→ Data entries:
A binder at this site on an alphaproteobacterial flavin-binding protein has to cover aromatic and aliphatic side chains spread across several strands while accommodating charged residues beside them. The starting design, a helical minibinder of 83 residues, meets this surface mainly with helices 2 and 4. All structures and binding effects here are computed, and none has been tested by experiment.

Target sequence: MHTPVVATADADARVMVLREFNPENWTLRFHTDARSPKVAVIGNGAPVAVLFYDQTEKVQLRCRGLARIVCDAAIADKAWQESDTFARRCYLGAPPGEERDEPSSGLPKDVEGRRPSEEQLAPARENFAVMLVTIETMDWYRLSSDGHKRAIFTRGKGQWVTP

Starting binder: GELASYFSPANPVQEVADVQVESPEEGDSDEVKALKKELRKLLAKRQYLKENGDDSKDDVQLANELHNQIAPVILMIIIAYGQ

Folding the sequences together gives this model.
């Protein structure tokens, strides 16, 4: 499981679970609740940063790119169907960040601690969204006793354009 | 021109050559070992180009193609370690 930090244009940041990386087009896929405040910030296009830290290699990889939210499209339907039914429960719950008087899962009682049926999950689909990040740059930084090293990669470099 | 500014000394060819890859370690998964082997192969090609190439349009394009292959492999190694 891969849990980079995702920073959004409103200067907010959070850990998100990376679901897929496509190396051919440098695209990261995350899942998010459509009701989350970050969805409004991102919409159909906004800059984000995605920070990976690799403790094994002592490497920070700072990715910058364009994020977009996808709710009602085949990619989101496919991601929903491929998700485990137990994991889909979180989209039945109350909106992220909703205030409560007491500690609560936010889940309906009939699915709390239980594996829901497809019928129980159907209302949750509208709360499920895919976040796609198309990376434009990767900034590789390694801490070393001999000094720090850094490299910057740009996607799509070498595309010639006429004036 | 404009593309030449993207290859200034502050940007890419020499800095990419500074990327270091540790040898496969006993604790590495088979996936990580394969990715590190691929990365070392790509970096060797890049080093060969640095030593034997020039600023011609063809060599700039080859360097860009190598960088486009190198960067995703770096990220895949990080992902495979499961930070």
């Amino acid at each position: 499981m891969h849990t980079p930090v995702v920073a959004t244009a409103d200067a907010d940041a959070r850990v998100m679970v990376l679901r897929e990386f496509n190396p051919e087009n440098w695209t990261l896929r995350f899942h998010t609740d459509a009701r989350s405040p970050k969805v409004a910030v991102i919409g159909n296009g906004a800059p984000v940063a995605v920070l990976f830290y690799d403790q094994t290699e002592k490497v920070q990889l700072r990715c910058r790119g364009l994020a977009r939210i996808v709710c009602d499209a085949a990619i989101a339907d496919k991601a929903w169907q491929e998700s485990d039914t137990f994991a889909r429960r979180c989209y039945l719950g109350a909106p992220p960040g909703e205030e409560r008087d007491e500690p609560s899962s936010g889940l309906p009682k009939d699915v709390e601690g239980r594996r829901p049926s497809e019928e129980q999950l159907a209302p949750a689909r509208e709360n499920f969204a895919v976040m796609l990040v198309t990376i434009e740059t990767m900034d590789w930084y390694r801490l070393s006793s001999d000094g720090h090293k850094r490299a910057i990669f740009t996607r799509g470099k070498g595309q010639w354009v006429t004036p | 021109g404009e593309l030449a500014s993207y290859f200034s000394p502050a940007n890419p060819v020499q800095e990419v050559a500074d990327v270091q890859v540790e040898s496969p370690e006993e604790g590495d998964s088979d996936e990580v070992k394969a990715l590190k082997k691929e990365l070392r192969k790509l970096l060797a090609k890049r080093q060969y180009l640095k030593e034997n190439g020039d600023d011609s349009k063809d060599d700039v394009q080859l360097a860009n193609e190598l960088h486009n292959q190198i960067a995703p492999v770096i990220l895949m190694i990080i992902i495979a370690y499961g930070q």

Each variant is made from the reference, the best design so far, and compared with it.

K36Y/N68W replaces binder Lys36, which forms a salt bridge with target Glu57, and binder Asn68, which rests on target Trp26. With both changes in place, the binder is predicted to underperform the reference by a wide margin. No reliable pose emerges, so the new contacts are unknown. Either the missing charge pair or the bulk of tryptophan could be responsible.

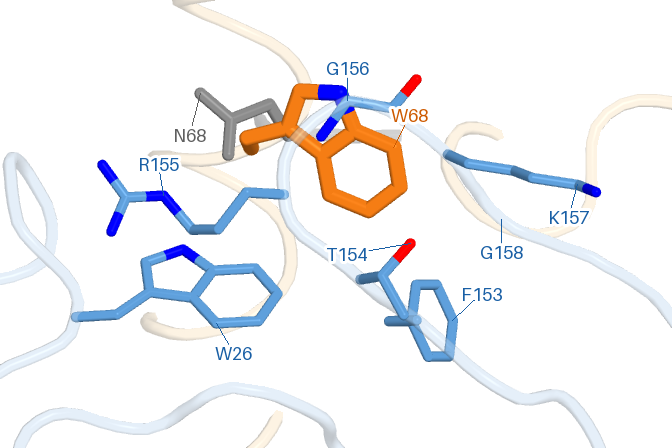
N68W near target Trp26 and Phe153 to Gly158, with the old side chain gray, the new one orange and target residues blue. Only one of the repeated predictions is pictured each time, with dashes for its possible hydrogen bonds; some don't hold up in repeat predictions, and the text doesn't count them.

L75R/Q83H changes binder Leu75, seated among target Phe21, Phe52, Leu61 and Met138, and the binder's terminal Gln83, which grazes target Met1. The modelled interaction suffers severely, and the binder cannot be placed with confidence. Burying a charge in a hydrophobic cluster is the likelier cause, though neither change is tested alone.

→ WHAT THE TASK REQUIRES:
Output every entry verbatim but skip the pictures.

→ FINISHED EXERCISE:
A binder at this site on an alphaproteobacterial flavin-binding protein has to cover aromatic and aliphatic side chains spread across several strands while accommodating charged residues beside them. The starting design, a helical minibinder of 83 residues, meets this surface mainly with helices 2 and 4. All structures and binding effects here are computed, and none has been tested by experiment.

Target sequence: MHTPVVATADADARVMVLREFNPENWTLRFHTDARSPKVAVIGNGAPVAVLFYDQTEKVQLRCRGLARIVCDAAIADKAWQESDTFARRCYLGAPPGEERDEPSSGLPKDVEGRRPSEEQLAPARENFAVMLVTIETMDWYRLSSDGHKRAIFTRGKGQWVTP

Starting binder: GELASYFSPANPVQEVADVQVESPEEGDSDEVKALKKELRKLLAKRQYLKENGDDSKDDVQLANELHNQIAPVILMIIIAYGQ

Folding the sequences together gives this model.
């Protein structure tokens, strides 16, 4: 499981679970609740940063790119169907960040601690969204006793354009 | 021109050559070992180009193609370690 930090244009940041990386087009896929405040910030296009830290290699990889939210499209339907039914429960719950008087899962009682049926999950689909990040740059930084090293990669470099 | 500014000394060819890859370690998964082997192969090609190439349009394009292959492999190694 891969849990980079995702920073959004409103200067907010959070850990998100990376679901897929496509190396051919440098695209990261995350899942998010459509009701989350970050969805409004991102919409159909906004800059984000995605920070990976690799403790094994002592490497920070700072990715910058364009994020977009996808709710009602085949990619989101496919991601929903491929998700485990137990994991889909979180989209039945109350909106992220909703205030409560007491500690609560936010889940309906009939699915709390239980594996829901497809019928129980159907209302949750509208709360499920895919976040796609198309990376434009990767900034590789390694801490070393001999000094720090850094490299910057740009996607799509070498595309010639006429004036 | 404009593309030449993207290859200034502050940007890419020499800095990419500074990327270091540790040898496969006993604790590495088979996936990580394969990715590190691929990365070392790509970096060797890049080093060969640095030593034997020039600023011609063809060599700039080859360097860009190598960088486009190198960067995703770096990220895949990080992902495979499961930070």
């Amino acid at each position: 499981m891969h849990t980079p930090v995702v920073a959004t244009a409103d200067a907010d940041a959070r850990v998100m679970v990376l679901r897929e990386f496509n190396p051919e087009n440098w695209t990261l896929r995350f899942h998010t609740d459509a009701r989350s405040p970050k969805v409004a910030v991102i919409g159909n296009g906004a800059p984000v940063a995605v920070l990976f830290y690799d403790q094994t290699e002592k490497v920070q990889l700072r990715c910058r790119g364009l994020a977009r939210i996808v709710c009602d499209a085949a990619i989101a339907d496919k991601a929903w169907q491929e998700s485990d039914t137990f994991a889909r429960r979180c989209y039945l719950g109350a909106p992220p960040g909703e205030e409560r008087d007491e500690p609560s899962s936010g889940l309906p009682k009939d699915v709390e601690g239980r594996r829901p049926s497809e019928e129980q999950l159907a209302p949750a689909r509208e709360n499920f969204a895919v976040m796609l990040v198309t990376i434009e740059t990767m900034d590789w930084y390694r801490l070393s006793s001999d000094g720090h090293k850094r490299a910057i990669f740009t996607r799509g470099k070498g595309q010639w354009v006429t004036p | 021109g404009e593309l030449a500014s993207y290859f200034s000394p502050a940007n890419p060819v020499q800095e990419v050559a500074d990327v270091q890859v540790e040898s496969p370690e006993e604790g590495d998964s088979d996936e990580v070992k394969a990715l590190k082997k691929e990365l070392r192969k790509l970096l060797a090609k890049r080093q060969y180009l640095k030593e034997n190439g020039d600023d011609s349009k063809d060599d700039v394009q080859l360097a860009n193609e190598l960088h486009n292959q190198i960067a995703p492999v770096i990220l895949m190694i990080i992902i495979a370690y499961g930070q």

Each variant is made from the reference, the best design so far, and compared with it.

K36Y/N68W replaces binder Lys36, which forms a salt bridge with target Glu57, and binder Asn68, which rests on target Trp26. With both changes in place, the binder is predicted to underperform the reference by a wide margin. No reliable pose emerges, so the new contacts are unknown. Either the missing charge pair or the bulk of tryptophan could be responsible.

N68W near target Trp26 and Phe153 to Gly158, with the old side chain gray, the new one orange and target residues blue. Only one of the repeated predictions is pictured each time, with dashes for its possible hydrogen bonds; some don't hold up in repeat predictions, and the text doesn't count them.

L75R/Q83H changes binder Leu75, seated among target Phe21, Phe52, Leu61 and Met138, and the binder's terminal Gln83, which grazes target Met1. The modelled interaction suffers severely, and the binder cannot be placed with confidence. Burying a charge in a hydrophobic cluster is the likelier cause, though neither change is tested alone.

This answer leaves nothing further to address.